What is expected:
All of the entries need to be set down exactly as they read.

### Stored data ###

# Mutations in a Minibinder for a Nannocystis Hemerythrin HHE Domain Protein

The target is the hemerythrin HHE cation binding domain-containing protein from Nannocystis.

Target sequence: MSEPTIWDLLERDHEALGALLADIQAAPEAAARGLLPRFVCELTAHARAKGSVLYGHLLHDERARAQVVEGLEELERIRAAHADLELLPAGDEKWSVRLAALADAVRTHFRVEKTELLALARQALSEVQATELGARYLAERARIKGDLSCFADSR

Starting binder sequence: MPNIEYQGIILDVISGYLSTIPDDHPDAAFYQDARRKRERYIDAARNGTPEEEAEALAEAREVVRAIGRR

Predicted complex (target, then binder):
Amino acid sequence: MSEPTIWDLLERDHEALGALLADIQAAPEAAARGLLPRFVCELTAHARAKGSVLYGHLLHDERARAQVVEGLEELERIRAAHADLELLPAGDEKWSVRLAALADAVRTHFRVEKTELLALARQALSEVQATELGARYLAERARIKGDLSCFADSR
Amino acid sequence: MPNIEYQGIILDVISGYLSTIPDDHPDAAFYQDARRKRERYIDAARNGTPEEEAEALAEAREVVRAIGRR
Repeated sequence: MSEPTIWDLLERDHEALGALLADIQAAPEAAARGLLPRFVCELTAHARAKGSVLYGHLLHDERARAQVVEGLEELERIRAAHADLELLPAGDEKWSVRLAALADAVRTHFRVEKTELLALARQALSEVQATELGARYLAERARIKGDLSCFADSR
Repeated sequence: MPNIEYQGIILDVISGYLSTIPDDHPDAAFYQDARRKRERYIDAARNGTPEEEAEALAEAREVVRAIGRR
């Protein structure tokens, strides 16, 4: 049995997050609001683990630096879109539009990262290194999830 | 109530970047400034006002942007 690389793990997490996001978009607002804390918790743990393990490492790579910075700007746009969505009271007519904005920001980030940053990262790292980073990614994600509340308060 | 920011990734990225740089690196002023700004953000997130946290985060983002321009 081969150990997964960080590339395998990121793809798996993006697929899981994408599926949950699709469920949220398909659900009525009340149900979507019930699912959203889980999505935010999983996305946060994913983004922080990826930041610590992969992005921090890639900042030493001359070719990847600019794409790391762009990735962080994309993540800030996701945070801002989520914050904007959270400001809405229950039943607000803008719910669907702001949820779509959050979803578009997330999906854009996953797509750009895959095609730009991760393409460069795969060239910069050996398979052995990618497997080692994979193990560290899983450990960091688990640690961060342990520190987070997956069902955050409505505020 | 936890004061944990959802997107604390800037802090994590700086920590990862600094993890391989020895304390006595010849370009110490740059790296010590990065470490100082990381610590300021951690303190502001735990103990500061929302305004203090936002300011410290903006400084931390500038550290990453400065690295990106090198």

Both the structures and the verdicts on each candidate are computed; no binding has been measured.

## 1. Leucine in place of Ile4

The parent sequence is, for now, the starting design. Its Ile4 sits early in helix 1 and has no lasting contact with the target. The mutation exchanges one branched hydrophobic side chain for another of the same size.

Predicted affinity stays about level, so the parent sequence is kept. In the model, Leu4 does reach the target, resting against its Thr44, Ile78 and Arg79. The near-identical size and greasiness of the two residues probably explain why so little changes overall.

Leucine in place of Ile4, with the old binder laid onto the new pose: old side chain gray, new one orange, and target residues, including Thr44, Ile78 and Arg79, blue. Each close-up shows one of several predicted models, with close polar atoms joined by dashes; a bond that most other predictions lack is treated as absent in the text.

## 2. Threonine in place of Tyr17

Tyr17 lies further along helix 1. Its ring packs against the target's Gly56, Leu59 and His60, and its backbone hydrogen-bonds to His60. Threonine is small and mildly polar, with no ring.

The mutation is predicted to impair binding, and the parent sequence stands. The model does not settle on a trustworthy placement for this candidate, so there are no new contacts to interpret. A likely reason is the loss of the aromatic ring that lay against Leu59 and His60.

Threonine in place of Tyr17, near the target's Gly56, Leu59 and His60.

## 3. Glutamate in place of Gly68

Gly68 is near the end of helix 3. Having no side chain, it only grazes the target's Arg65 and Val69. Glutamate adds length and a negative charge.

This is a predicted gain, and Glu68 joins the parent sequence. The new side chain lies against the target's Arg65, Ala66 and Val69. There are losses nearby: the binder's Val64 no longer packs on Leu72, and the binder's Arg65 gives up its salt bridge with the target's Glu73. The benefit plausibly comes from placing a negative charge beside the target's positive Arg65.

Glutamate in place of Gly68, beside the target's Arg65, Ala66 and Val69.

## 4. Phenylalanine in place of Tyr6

###

Answer for the task:
# Mutations in a Minibinder for a Nannocystis Hemerythrin HHE Domain Protein

The target is the hemerythrin HHE cation binding domain-containing protein from Nannocystis.

Target sequence: MSEPTIWDLLERDHEALGALLADIQAAPEAAARGLLPRFVCELTAHARAKGSVLYGHLLHDERARAQVVEGLEELERIRAAHADLELLPAGDEKWSVRLAALADAVRTHFRVEKTELLALARQALSEVQATELGARYLAERARIKGDLSCFADSR

Starting binder sequence: MPNIEYQGIILDVISGYLSTIPDDHPDAAFYQDARRKRERYIDAARNGTPEEEAEALAEAREVVRAIGRR

Predicted complex (target, then binder):
Amino acid sequence: MSEPTIWDLLERDHEALGALLADIQAAPEAAARGLLPRFVCELTAHARAKGSVLYGHLLHDERARAQVVEGLEELERIRAAHADLELLPAGDEKWSVRLAALADAVRTHFRVEKTELLALARQALSEVQATELGARYLAERARIKGDLSCFADSR
Amino acid sequence: MPNIEYQGIILDVISGYLSTIPDDHPDAAFYQDARRKRERYIDAARNGTPEEEAEALAEAREVVRAIGRR
Repeated sequence: MSEPTIWDLLERDHEALGALLADIQAAPEAAARGLLPRFVCELTAHARAKGSVLYGHLLHDERARAQVVEGLEELERIRAAHADLELLPAGDEKWSVRLAALADAVRTHFRVEKTELLALARQALSEVQATELGARYLAERARIKGDLSCFADSR
Repeated sequence: MPNIEYQGIILDVISGYLSTIPDDHPDAAFYQDARRKRERYIDAARNGTPEEEAEALAEAREVVRAIGRR
């Protein structure tokens, strides 16, 4: 049995997050609001683990630096879109539009990262290194999830 | 109530970047400034006002942007 690389793990997490996001978009607002804390918790743990393990490492790579910075700007746009969505009271007519904005920001980030940053990262790292980073990614994600509340308060 | 920011990734990225740089690196002023700004953000997130946290985060983002321009 081969150990997964960080590339395998990121793809798996993006697929899981994408599926949950699709469920949220398909659900009525009340149900979507019930699912959203889980999505935010999983996305946060994913983004922080990826930041610590992969992005921090890639900042030493001359070719990847600019794409790391762009990735962080994309993540800030996701945070801002989520914050904007959270400001809405229950039943607000803008719910669907702001949820779509959050979803578009997330999906854009996953797509750009895959095609730009991760393409460069795969060239910069050996398979052995990618497997080692994979193990560290899983450990960091688990640690961060342990520190987070997956069902955050409505505020 | 936890004061944990959802997107604390800037802090994590700086920590990862600094993890391989020895304390006595010849370009110490740059790296010590990065470490100082990381610590300021951690303190502001735990103990500061929302305004203090936002300011410290903006400084931390500038550290990453400065690295990106090198």

Both the structures and the verdicts on each candidate are computed; no binding has been measured.

## 1. Leucine in place of Ile4

The parent sequence is, for now, the starting design. Its Ile4 sits early in helix 1 and has no lasting contact with the target. The mutation exchanges one branched hydrophobic side chain for another of the same size.

Predicted affinity stays about level, so the parent sequence is kept. In the model, Leu4 does reach the target, resting against its Thr44, Ile78 and Arg79. The near-identical size and greasiness of the two residues probably explain why so little changes overall.

Leucine in place of Ile4, with the old binder laid onto the new pose: old side chain gray, new one orange, and target residues, including Thr44, Ile78 and Arg79, blue. Each close-up shows one of several predicted models, with close polar atoms joined by dashes; a bond that most other predictions lack is treated as absent in the text.

## 2. Threonine in place of Tyr17

Tyr17 lies further along helix 1. Its ring packs against the target's Gly56, Leu59 and His60, and its backbone hydrogen-bonds to His60. Threonine is small and mildly polar, with no ring.

The mutation is predicted to impair binding, and the parent sequence stands. The model does not settle on a trustworthy placement for this candidate, so there are no new contacts to interpret. A likely reason is the loss of the aromatic ring that lay against Leu59 and His60.

Threonine in place of Tyr17, near the target's Gly56, Leu59 and His60.

## 3. Glutamate in place of Gly68

Gly68 is near the end of helix 3. Having no side chain, it only grazes the target's Arg65 and Val69. Glutamate adds length and a negative charge.

This is a predicted gain, and Glu68 joins the parent sequence. The new side chain lies against the target's Arg65, Ala66 and Val69. There are losses nearby: the binder's Val64 no longer packs on Leu72, and the binder's Arg65 gives up its salt bridge with the target's Glu73. The benefit plausibly comes from placing a negative charge beside the target's positive Arg65.

Glutamate in place of Gly68, beside the target's Arg65, Ala66 and Val69.

## 4. Phenylalanine in place of Tyr6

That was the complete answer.